Хайнц перечислил шесть дойчских фамилий (две из них принадлежали московским оперативникам) и четыре русские.
— Негусто, — нахмурился Фридрих.
— Я говорил — в основном это пешки и посредники, — пожал плечами Эберлинг. — Кто стоит за ними, я могу догадываться, и с большой вероятностью — но не могу утверждать наверняка. Впрочем, тебе под силу проделать те же умозаключения. Но суть и смысл операции в целом знаю только я, а не они и даже не их шефы. Учти, однако, что ты гарантировал мне двенадцать часов безопасности. Это значит, что их не должны допрашивать обо мне в течение этого времени. Сосредоточься пока на Зайне, все равно организатор и исполнитель покушения — он, без него ничего не состоится. Арестовать остальных еще успеется. Они-то ничего не подозревают и никуда не бегут.
— Гм, — мысль о том, что из-за данного Эберлингу слова придется пока оставить на свободе и других заговорщиков, Власову решительно не понравилась. — Ты гарантируешь мне, что не станешь их предупреждать? И что нет еще кого-то, кого ты знаешь, но не назвал?
— Да, конечно, — охотно подтвердил Хайнц. — Даю слово, что назвал всех, что не буду никого предупреждать, что не буду вообще ни с кем связываться и немедленно уеду из Москвы. Это тебя устраивает?
— Ладно, — вздохнул Власов. — Сейчас час ноль три. До тринадцати ноль четырех у тебя есть фора.

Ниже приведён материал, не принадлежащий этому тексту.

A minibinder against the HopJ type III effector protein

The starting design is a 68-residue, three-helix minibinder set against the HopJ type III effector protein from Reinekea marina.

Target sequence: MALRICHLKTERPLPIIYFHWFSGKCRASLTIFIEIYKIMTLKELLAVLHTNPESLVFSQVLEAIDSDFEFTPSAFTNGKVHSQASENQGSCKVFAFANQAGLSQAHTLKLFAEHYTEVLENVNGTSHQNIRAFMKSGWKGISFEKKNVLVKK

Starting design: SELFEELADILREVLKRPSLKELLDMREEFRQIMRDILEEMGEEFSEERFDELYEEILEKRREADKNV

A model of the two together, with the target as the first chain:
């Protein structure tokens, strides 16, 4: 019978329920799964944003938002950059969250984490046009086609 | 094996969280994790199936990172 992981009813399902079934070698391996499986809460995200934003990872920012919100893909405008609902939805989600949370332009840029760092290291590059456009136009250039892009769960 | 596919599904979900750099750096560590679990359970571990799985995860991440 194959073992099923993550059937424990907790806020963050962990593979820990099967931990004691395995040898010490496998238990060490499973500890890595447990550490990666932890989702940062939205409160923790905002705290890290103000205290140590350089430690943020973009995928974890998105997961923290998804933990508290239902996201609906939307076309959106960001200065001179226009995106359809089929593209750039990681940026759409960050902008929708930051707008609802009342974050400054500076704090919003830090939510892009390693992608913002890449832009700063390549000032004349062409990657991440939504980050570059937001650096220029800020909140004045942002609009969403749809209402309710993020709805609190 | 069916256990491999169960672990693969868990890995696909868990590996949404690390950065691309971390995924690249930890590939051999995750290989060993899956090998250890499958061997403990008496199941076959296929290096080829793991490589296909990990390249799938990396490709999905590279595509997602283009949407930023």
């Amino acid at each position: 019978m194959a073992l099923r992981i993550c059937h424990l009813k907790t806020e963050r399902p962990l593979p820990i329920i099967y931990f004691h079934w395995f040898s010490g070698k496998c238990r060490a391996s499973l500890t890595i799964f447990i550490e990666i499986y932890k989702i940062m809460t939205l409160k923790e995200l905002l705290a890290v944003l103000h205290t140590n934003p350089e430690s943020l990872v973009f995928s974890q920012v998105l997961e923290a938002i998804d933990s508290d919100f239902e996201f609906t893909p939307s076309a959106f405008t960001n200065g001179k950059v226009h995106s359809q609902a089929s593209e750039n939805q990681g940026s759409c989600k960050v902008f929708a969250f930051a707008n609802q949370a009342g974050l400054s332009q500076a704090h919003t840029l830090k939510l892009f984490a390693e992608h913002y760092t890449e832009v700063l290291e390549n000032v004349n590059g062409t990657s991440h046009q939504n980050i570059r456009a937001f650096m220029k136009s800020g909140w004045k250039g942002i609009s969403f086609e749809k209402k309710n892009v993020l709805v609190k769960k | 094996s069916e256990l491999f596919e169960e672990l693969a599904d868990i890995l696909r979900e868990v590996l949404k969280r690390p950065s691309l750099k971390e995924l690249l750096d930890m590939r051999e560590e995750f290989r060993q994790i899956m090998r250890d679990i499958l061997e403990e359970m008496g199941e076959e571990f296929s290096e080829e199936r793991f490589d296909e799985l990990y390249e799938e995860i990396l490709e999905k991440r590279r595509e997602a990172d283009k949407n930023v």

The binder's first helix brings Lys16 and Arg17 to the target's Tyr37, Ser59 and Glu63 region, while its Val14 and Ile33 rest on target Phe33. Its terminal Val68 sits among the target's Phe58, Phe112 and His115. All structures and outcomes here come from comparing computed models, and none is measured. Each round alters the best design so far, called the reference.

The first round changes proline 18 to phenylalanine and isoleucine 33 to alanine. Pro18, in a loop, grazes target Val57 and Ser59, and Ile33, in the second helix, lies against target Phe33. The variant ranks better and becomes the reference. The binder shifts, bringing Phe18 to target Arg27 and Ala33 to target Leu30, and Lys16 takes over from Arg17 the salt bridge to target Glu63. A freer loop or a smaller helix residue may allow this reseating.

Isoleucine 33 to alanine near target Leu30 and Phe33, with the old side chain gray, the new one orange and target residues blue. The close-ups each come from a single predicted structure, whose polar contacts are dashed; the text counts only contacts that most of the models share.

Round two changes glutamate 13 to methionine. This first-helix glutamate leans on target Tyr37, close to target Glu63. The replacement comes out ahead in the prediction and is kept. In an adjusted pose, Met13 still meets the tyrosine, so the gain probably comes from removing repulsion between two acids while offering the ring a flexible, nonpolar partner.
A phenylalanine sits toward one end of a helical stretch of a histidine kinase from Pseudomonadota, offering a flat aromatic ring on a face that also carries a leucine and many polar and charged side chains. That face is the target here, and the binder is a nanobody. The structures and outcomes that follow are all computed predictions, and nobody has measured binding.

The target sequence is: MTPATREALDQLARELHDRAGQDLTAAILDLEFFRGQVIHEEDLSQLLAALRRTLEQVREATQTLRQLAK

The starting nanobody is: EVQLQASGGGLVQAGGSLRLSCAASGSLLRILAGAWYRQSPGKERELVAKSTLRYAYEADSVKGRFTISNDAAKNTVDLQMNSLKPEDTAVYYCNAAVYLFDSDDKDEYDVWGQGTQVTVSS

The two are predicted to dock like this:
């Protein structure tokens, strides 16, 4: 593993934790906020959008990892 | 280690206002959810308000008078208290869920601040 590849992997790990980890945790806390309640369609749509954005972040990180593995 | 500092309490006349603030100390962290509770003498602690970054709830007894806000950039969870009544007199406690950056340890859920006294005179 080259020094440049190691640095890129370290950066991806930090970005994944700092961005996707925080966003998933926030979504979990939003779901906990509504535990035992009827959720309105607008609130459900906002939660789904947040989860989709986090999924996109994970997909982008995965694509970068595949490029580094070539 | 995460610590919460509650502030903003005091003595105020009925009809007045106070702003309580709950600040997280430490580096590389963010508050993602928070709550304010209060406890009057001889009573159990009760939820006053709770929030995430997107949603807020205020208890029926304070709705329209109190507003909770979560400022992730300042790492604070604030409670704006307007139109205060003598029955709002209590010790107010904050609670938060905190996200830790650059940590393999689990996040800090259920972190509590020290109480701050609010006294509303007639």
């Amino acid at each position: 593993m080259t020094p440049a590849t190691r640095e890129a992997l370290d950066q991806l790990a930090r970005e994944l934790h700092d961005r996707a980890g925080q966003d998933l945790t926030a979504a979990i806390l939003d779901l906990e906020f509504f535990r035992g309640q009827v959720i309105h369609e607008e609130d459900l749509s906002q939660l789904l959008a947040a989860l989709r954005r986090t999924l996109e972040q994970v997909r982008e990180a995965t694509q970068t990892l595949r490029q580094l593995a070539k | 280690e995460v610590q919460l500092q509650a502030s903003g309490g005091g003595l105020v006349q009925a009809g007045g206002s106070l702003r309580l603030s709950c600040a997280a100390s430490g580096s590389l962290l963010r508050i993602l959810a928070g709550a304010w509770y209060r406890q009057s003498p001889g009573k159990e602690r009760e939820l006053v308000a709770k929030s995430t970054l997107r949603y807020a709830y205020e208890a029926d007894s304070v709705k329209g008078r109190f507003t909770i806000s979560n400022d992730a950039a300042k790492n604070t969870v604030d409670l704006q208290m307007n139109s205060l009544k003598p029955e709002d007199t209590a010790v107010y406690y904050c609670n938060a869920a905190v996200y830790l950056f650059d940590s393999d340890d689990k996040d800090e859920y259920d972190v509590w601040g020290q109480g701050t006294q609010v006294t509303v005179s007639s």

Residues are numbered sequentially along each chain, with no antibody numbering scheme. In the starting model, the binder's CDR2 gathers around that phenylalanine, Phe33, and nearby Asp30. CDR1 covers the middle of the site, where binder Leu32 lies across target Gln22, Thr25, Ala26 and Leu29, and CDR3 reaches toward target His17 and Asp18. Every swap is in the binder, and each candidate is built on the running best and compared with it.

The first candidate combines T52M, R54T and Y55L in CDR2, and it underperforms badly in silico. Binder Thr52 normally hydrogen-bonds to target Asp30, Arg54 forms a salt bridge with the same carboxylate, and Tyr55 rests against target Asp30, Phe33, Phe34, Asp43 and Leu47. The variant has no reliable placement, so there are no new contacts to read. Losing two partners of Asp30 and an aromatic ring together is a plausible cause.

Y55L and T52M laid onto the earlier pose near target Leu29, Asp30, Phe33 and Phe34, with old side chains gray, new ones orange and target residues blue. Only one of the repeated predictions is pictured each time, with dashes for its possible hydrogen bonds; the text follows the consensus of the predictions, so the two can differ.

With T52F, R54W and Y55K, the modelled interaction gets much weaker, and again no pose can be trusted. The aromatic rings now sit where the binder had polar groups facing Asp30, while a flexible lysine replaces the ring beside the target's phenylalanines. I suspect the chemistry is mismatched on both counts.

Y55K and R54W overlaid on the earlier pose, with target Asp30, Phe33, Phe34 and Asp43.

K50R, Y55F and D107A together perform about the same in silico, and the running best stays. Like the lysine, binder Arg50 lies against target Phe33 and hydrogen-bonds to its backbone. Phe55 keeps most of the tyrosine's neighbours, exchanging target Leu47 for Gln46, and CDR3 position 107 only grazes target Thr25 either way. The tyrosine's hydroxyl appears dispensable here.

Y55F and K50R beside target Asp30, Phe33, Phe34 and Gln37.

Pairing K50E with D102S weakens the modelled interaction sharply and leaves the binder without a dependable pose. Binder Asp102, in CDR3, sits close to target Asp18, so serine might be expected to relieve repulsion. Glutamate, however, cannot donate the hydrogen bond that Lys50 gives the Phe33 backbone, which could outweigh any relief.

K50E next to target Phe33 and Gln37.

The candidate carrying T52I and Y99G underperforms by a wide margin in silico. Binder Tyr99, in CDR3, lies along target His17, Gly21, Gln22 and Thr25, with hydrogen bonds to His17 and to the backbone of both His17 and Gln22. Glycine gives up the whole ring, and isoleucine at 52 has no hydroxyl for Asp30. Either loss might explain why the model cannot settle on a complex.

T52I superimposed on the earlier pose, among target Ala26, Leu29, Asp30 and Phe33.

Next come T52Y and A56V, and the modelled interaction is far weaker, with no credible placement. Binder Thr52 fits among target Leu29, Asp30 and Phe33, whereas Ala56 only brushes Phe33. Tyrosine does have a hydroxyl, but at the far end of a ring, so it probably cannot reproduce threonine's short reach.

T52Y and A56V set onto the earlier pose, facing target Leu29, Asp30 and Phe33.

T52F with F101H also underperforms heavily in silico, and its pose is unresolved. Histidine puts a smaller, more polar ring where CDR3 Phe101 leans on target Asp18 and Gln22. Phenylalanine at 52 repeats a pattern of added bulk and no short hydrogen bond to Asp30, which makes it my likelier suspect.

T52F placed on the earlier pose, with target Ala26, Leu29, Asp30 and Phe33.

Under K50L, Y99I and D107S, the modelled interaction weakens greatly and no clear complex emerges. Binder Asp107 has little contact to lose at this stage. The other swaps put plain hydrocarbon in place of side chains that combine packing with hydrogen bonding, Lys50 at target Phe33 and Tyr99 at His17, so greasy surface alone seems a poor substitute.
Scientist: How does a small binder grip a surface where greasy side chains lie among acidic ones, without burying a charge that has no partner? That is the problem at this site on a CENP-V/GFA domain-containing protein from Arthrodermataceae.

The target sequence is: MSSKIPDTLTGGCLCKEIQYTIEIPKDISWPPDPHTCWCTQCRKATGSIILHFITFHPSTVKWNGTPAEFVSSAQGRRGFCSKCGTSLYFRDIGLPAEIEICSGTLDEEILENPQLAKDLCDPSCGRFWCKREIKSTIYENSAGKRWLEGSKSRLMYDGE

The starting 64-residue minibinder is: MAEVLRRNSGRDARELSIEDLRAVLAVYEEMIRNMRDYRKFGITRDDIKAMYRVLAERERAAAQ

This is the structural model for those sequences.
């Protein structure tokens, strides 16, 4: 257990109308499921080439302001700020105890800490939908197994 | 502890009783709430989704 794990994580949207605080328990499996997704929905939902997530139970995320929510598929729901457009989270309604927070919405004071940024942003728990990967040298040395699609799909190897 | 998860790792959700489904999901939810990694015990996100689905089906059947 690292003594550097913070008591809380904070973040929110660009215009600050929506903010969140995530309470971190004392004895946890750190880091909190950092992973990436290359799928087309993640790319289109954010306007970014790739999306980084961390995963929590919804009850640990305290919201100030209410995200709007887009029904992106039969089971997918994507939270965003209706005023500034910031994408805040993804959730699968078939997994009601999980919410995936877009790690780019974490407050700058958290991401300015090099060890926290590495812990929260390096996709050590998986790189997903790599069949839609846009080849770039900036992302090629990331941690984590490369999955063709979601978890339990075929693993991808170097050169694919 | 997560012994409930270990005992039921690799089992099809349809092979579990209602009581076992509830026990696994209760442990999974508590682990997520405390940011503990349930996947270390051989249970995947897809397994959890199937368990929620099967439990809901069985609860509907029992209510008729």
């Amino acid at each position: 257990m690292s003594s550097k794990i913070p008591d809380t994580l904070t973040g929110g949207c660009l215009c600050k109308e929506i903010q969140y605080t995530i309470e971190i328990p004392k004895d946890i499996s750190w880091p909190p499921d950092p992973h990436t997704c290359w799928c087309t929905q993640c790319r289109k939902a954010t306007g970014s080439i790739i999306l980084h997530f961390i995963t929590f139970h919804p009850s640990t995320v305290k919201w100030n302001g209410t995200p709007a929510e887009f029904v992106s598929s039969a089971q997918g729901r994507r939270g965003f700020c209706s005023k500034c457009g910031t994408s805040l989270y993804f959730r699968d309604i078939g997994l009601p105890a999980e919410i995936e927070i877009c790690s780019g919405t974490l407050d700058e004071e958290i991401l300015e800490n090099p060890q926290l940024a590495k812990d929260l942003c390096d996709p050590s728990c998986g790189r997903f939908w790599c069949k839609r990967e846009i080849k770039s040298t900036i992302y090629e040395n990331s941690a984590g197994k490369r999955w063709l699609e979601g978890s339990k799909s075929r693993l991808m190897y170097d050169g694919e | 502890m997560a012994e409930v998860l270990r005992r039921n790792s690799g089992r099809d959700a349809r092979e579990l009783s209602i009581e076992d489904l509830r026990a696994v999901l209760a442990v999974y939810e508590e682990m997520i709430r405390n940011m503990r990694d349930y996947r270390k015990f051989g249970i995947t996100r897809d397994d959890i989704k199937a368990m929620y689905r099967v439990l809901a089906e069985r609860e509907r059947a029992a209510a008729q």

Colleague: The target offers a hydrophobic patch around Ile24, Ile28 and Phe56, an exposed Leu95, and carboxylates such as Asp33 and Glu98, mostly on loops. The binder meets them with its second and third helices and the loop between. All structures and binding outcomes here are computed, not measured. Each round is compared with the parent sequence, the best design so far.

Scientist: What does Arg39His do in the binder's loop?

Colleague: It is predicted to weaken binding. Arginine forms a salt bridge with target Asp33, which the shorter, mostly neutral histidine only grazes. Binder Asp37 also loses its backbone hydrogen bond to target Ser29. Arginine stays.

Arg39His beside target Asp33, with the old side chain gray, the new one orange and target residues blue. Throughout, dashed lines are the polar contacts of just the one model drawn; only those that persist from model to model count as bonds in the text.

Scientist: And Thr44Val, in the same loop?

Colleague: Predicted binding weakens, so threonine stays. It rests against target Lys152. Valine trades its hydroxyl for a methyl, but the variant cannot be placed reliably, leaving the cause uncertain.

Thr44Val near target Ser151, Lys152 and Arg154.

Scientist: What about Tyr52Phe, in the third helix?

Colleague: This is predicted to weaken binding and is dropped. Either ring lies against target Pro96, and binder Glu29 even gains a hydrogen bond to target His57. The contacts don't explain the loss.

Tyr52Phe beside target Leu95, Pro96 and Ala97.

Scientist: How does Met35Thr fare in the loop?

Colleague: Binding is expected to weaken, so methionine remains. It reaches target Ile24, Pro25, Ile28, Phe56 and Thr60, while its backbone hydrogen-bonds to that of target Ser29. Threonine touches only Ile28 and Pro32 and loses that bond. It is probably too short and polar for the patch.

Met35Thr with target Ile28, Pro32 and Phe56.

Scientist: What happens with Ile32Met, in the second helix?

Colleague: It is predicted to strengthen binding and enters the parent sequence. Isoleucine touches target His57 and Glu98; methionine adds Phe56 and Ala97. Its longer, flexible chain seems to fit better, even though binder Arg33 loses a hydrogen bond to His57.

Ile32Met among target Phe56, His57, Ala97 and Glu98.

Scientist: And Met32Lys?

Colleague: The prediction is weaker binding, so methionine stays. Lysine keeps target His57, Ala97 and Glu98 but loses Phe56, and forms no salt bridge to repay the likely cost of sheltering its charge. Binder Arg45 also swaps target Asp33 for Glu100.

— Спасибо, — Эберлинг, нарочито избегая резких движений — пистолет все еще был в руке Фридриха — поднялся из-за стола. — Я понимаю, моя благодарность для тебя сейчас мало что значит... но все равно — спасибо. И поверь, мне очень жаль, что четвертьвековая дружба заканчивается... так. Но что уж тут... Вот, прими подарок напоследок, — его рука потянулась во внутренний карман куртки.
— Не двигаться!!! — Власов вскочил, вскидывая «стечкин».
— Фридрих, там не оружие, — печально улыбнулся Хайнц. — Я что, похож на героя американского боевика? Вот смотри, я достаю очень медленно... — под прицелом «стечкина» рука плавно погрузилась внутрь и вышла обратно. Эберлинг держал небольшой плоский параллелепипед из тускло блестящего металла, скругленный с одной стороны. — Вот, — сказал он, осторожно кладя предмет на стол. — Это плат Вебера. Возможно, ты окажешься сообразительней, чем я, и сможешь получить доступ к закрытым каталогам.
— Ты же сказал, что уничтожил его рехнер? — удивился Фридрих.
— Да, уничтожил. Но прежде извлек плат. Меня не покидает мысль, что пароли хранятся где-то на самом плате. Но найти их я так и не сумел... Ну ладно. Мое время уже тикает, так что не буду задерживаться и задерживать тебя.
Власов, все еще с пистолетом в руке, проводил его до двери.
— А! — воскликнул вдруг Хайнц. — Я ж тебе еще сотню должен. Не будешь стрелять, если я еще раз залезу в карман? — под пристальным взглядом молчавшего Фридриха он осторожно достал из куртки тонкую пачку разномастных российских банкнот, нашел среди них сотенную — возможно, даже ту самую — и протянул бывшему другу. Власов вдруг почувствовал, что совершенно невозможно протянуть руку и взять эти деньги — словно эта сторублевка была взяткой за то, что он давал преступнику уйти. Глупое ощущение, конечно...
Эберлинг, видя его замешательство, усмехнулся и засунул купюру в карман висевшей на вешалке в прихожей власовской куртки.
— Прощай, Фридрих, — обернулся он на пороге. — Ne pominai lichom. Время покажет, кто из нас был прав.
— Прощай.
Дверь захлопнулась. Фридрих не сомневался, что видел Хайнца в последний раз.